You should think carefully about how you want to represent a balanced ternary number internally. A good representation is one that simplifies writing the methods; a poor one will make your programming harder. The simplest internal representation would be as a decimal integer (!), but I'm specifically forbidding that representation.

When you add two numbers, you frequently have a "carry," so at some point in your code you will have to be able to add three balanced ternary "digits." This might make a good method.

If you have __add__ and __neg__ working, __sub__ is easy. In fact, many of these methods can call other methods to do much of their work.

I found it handy to use dictionaries for a couple of things. The map method came in handy, too. Always be on the lookout for ways to make the program simpler, cleaner, and easier to understand.

Grading:

Your methods should work correctly; everything should pass my unit tests. You should use TDD and write thorough unit tests for all of your methods (including any helper methods).

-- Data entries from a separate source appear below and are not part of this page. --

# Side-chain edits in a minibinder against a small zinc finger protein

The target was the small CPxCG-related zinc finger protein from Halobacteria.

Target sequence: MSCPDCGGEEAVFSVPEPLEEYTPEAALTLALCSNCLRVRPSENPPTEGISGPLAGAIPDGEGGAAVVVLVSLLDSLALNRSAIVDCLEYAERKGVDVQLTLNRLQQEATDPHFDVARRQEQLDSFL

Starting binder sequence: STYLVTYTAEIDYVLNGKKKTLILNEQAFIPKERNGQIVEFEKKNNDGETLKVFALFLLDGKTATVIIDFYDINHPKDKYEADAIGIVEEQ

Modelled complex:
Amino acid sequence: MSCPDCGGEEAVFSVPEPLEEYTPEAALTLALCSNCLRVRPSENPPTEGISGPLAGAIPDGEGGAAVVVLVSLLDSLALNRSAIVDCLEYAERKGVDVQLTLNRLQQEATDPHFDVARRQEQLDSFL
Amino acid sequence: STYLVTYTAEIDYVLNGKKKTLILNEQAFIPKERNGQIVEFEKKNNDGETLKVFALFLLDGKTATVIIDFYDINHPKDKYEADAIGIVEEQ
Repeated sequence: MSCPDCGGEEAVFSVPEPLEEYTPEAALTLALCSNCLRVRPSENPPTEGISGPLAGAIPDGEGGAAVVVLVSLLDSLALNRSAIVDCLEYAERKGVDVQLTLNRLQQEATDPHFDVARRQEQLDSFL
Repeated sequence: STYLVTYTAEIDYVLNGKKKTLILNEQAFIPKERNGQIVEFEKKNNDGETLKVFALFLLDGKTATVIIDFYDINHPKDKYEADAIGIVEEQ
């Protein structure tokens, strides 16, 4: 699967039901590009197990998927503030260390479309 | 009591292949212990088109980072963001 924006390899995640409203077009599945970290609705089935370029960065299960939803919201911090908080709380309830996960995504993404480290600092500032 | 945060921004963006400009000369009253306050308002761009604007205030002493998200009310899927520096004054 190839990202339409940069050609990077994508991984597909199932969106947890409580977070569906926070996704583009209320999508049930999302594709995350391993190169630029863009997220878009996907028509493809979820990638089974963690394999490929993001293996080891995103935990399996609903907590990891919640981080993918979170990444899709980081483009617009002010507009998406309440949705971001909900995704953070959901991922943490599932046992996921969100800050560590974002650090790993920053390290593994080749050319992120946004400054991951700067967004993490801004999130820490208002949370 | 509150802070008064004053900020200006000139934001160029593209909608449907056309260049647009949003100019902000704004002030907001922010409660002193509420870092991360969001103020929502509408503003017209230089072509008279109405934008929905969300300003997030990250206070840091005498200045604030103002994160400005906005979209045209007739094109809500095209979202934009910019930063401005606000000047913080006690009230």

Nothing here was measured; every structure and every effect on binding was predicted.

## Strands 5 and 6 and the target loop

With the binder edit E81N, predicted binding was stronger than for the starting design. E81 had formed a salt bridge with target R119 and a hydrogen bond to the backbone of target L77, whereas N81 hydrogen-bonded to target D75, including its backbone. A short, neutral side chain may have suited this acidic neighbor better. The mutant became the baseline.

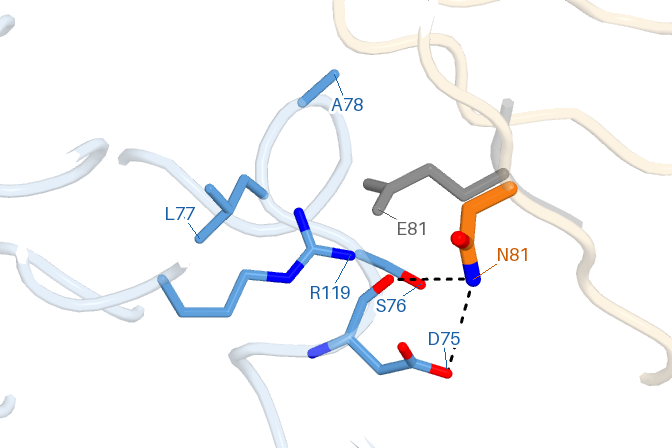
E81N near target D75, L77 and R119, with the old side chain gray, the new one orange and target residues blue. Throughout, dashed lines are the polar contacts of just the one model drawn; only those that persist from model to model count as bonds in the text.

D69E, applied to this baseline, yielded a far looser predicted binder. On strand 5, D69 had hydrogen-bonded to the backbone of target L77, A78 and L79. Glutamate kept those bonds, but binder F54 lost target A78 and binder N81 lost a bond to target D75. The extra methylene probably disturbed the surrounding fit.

Style will also be a factor, moreso than in previous programs. You should follow the DRY principle, and the conventions for spaces, along with all the style rules discussed previously. (Following DRY is less important in the unit test methods, but even there you should look for ways to save work.

Due date:

Midnight, October 27 29, via Blackboard. Zip your files and submit one zip file. Only one of you and your partner should submit, but be sure both your names are clearly visible in Blackboard comments and in the program comments.